Si les termes « colon » et « autochtone » correspondent à des positions politiques produites au sein de relations de pouvoir, il n’y a aucune raison de les traiter comme des catégories figées. Mahmoud Mamdani a proposé de considérer les colons et les autochtones comme se constituant mutuellement, de sorte que c’est leur relation qui produit les catégories elles-mêmes. Dans cette perspective, la question n’est pas simplement de savoir qui est autochtone et qui est colon, mais quel ordre politique crée cette distinction et en quoi le fait de modifier cet ordre changerait également la signification de cette distinction.

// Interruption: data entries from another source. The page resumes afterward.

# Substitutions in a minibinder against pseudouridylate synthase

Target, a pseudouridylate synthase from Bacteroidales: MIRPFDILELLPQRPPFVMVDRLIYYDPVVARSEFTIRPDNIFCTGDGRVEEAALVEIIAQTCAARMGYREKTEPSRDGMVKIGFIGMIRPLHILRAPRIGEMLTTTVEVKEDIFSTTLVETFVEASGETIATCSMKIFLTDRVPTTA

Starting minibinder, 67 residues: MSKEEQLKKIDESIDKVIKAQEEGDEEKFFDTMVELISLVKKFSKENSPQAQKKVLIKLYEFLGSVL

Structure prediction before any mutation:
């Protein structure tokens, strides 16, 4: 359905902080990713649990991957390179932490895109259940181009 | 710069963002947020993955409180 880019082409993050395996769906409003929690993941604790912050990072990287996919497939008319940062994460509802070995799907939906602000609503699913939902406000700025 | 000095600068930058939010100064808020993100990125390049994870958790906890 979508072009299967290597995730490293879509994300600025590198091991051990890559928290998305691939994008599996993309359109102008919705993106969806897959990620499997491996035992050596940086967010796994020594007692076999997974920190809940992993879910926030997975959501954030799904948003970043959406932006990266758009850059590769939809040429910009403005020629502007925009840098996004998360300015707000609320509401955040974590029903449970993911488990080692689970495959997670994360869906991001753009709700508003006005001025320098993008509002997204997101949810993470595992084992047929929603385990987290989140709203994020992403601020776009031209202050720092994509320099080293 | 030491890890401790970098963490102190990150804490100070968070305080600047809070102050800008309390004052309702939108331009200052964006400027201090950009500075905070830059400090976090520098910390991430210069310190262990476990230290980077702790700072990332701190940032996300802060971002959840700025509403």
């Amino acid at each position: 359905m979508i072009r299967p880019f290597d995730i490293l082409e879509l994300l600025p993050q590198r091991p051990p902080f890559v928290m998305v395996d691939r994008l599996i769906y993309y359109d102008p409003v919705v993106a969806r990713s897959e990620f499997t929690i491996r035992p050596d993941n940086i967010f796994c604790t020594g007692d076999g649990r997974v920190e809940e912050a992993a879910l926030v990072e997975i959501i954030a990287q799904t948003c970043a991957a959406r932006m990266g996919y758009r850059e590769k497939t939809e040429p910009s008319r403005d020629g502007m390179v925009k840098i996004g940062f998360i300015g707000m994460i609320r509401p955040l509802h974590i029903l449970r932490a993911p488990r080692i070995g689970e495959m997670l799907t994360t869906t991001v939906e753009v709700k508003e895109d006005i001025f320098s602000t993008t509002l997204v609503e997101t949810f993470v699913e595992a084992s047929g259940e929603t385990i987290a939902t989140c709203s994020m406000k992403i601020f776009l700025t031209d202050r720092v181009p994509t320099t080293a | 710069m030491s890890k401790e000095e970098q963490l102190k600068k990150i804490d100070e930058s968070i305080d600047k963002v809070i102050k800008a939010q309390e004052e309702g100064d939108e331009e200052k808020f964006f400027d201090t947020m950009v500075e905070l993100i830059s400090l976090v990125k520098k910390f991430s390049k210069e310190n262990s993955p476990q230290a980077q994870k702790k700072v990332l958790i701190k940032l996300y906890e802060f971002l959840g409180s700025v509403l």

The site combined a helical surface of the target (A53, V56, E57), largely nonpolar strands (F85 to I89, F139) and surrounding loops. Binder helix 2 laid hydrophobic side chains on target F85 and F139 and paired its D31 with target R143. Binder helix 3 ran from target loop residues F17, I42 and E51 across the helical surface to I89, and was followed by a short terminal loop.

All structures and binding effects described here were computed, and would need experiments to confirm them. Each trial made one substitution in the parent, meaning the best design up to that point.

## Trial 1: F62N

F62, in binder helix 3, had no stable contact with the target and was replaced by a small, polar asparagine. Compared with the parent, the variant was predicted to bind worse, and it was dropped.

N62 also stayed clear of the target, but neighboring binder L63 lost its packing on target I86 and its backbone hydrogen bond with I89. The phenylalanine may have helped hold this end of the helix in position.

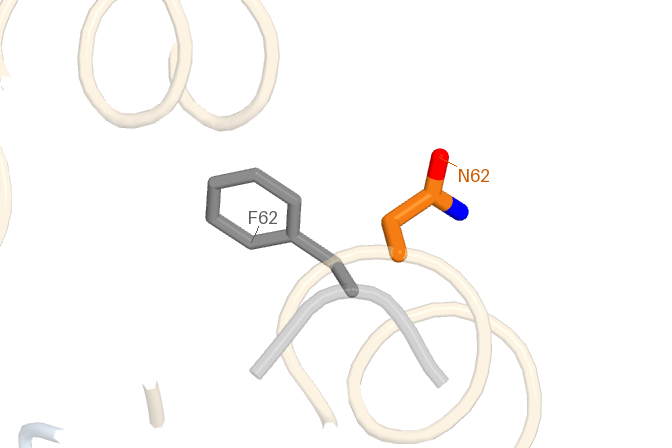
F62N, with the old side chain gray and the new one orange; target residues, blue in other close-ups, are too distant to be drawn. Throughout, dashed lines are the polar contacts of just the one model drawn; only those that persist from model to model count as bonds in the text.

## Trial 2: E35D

Pour dépasser cette opposition binaire, il faut d’abord reconnaître la réalité coloniale. À partir de là, il devient possible d’envisager une véritable décolonisation comme un processus politique qui démantèle la domination, met fin à la dépossession et établit l’égalité en matière de droits et de statut.

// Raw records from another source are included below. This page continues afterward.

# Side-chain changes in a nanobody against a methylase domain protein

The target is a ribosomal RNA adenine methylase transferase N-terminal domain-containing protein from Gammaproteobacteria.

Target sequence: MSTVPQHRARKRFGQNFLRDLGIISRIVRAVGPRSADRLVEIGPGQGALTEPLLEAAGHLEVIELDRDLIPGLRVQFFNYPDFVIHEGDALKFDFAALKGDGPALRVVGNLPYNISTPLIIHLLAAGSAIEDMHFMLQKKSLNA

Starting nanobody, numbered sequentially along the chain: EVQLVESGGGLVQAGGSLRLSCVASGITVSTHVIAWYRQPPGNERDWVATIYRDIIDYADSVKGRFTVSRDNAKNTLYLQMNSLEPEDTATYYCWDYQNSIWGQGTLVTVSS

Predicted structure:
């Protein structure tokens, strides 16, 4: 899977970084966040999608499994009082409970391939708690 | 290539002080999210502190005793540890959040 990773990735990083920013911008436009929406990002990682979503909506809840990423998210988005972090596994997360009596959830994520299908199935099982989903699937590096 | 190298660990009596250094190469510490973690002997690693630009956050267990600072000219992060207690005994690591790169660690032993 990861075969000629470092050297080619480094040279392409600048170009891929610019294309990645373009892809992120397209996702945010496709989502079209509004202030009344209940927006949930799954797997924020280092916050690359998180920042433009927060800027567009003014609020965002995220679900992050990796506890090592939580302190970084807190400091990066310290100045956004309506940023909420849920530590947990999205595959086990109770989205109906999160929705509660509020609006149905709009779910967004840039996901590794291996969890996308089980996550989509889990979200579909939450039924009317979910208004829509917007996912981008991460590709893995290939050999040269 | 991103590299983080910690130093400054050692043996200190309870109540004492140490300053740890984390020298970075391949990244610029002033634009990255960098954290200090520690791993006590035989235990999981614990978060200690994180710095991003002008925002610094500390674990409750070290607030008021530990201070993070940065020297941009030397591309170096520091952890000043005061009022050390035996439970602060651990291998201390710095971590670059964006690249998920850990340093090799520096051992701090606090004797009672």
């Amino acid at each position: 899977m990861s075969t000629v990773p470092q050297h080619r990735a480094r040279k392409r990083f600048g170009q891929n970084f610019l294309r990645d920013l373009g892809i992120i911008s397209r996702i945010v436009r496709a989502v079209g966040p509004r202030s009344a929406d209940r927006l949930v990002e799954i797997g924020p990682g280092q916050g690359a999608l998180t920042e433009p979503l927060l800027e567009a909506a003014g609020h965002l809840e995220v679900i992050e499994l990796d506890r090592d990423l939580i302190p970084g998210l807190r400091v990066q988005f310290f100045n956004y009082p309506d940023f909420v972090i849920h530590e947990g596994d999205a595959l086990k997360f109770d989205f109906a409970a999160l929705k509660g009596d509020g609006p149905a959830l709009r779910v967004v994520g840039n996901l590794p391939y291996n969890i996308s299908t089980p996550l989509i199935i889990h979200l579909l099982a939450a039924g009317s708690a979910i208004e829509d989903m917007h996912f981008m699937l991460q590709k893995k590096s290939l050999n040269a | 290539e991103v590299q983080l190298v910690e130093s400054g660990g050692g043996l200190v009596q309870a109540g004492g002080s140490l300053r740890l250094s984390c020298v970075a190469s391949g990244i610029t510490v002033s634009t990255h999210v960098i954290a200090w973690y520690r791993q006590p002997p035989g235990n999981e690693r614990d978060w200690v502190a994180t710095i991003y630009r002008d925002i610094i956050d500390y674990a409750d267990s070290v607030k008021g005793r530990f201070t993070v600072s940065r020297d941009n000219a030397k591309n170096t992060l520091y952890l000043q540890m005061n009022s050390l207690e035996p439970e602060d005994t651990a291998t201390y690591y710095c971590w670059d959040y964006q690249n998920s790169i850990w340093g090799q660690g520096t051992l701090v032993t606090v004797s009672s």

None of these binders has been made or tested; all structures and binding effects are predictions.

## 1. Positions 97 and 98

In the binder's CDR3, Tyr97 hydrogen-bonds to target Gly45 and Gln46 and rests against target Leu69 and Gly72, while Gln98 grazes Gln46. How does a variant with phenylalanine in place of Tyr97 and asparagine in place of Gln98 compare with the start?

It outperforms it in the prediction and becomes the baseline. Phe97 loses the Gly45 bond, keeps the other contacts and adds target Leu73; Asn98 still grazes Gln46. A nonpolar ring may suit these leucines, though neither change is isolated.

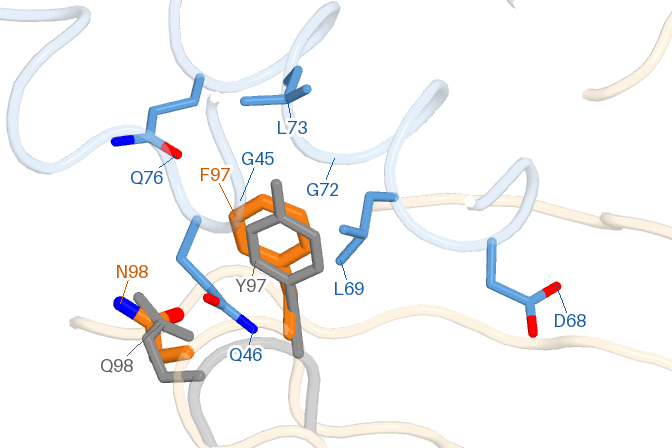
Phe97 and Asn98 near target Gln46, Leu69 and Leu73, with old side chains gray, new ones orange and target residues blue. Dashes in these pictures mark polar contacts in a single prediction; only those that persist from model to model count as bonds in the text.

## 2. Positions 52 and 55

La solution consiste peut-être à cesser de raisonner en termes de transition du statut de colon à celui d’autochtone, et à commencer plutôt à imaginer une identité politique différente — une identité qui ne repose ni sur la colonisation ni sur des revendications exclusionnelles fondées sur l’indigénéité. Raef Zreik et d’autres proposent d’envisager une forme égalitaire de citoyenneté dans laquelle l’attachement au lieu ne se traduit pas par une domination. L’expérience d’autres sociétés coloniales de peuplement — de l’Afrique du Sud à l’Irlande du Nord en passant par la Nouvelle-Zélande — montre que même lorsque l’histoire n’est pas effacée, le cadre peut être modifié par la reconnaissance, la réparation, l’autonomie, la représentation, la restitution et l’indemnisation.

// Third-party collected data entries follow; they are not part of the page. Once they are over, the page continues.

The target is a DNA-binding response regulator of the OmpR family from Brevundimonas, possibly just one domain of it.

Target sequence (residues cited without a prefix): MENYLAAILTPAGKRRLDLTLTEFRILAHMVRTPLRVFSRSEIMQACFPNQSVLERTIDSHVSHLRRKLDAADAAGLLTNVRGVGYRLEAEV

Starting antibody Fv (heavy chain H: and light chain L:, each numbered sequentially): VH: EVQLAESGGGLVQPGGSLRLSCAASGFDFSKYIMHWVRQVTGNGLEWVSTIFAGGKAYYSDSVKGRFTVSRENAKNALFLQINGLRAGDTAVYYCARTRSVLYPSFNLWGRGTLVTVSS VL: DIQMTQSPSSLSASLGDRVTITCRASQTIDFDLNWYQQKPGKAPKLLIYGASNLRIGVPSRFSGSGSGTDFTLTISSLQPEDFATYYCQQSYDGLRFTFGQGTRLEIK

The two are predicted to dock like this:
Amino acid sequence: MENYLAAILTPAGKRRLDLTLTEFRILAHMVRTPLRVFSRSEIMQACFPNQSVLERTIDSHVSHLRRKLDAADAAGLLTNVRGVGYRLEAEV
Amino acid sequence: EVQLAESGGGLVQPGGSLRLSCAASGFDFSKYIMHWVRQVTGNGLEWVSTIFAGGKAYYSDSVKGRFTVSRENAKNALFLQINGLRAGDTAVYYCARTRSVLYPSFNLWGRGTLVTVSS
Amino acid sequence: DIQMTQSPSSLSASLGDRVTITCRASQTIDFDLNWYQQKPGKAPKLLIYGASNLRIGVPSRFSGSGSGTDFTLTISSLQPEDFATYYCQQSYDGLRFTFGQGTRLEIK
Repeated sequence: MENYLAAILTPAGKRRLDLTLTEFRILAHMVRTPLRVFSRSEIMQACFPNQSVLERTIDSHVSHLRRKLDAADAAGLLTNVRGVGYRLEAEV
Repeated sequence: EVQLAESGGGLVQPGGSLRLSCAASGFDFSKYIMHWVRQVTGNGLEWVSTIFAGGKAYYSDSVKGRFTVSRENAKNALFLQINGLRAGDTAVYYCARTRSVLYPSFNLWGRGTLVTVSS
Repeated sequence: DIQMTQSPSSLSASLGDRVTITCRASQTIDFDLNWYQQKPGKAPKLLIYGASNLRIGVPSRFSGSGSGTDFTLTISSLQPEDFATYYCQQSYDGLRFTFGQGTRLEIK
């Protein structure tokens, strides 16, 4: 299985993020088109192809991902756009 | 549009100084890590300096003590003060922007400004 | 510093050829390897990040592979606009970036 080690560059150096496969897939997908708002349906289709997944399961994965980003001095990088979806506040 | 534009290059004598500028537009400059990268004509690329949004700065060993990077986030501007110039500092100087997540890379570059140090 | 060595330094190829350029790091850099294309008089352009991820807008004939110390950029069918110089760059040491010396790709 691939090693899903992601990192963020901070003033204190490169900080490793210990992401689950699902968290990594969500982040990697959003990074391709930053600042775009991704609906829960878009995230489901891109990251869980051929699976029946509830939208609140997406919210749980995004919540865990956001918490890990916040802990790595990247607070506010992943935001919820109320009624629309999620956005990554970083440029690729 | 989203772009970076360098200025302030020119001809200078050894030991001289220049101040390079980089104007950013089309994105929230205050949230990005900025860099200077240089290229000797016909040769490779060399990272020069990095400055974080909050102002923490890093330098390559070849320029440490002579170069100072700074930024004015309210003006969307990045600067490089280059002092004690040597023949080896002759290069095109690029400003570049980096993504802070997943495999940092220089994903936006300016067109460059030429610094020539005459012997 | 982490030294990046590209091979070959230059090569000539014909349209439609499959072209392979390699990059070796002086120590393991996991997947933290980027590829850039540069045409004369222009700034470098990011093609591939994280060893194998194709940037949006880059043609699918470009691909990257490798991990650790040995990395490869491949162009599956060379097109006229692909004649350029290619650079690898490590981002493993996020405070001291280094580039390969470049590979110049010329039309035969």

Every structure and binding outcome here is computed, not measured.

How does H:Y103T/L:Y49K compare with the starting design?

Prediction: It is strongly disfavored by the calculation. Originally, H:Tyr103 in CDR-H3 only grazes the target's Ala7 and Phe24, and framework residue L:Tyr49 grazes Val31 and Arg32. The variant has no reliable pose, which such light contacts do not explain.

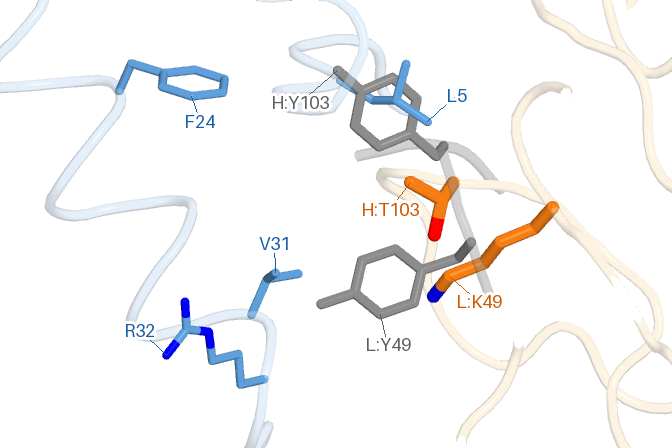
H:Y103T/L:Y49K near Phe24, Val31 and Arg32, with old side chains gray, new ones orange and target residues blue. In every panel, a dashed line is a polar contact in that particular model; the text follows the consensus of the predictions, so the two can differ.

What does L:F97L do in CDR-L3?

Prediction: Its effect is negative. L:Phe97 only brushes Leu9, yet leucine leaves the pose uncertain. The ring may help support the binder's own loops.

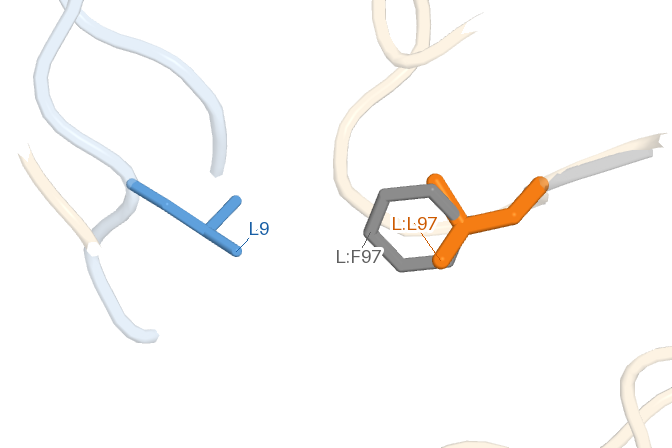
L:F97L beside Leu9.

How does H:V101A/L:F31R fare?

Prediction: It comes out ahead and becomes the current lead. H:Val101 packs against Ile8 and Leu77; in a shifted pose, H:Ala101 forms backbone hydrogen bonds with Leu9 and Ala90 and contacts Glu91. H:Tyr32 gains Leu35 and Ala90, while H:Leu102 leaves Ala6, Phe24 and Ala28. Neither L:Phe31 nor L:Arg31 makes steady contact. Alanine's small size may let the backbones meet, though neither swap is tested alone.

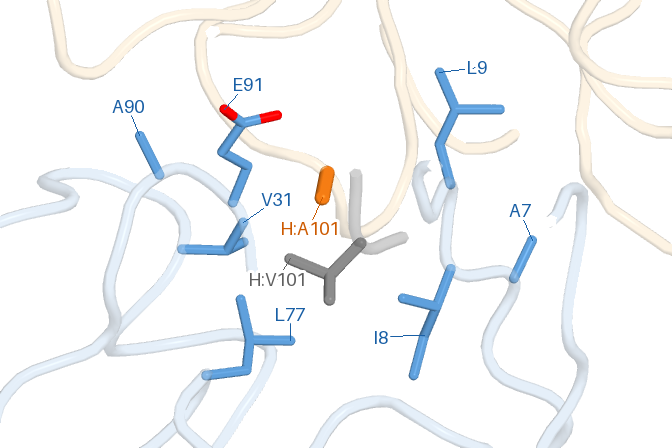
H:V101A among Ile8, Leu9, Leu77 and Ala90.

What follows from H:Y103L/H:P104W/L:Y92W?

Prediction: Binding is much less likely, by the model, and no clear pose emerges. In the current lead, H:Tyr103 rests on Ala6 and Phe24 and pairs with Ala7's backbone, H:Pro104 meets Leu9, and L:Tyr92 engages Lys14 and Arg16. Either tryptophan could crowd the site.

En fin de compte, démanteler la dialectique autochtones-colons nécessite de comprendre ces deux catégories comme des positions politiques plutôt que comme des identités intrinsèques. Il en découle des responsabilités proportionnelles, qui incombent avant tout à ceux qui bénéficient du régime en place.

Les Israéliens ne pourront pas neutraliser le discours colonial en invoquant des précédents historiques. Ils ne pourront y parvenir qu’en renonçant aux pratiques qui les définissent en tant que colons : suprématie, dépossession, souveraineté exclusive et déni. À mesure que ce régime sera démantelé, la dichotomie elle-même s’affaiblira — non pas parce que l’histoire disparaîtra, mais parce que la relation politique entre ces deux populations sera à nouveau transformée.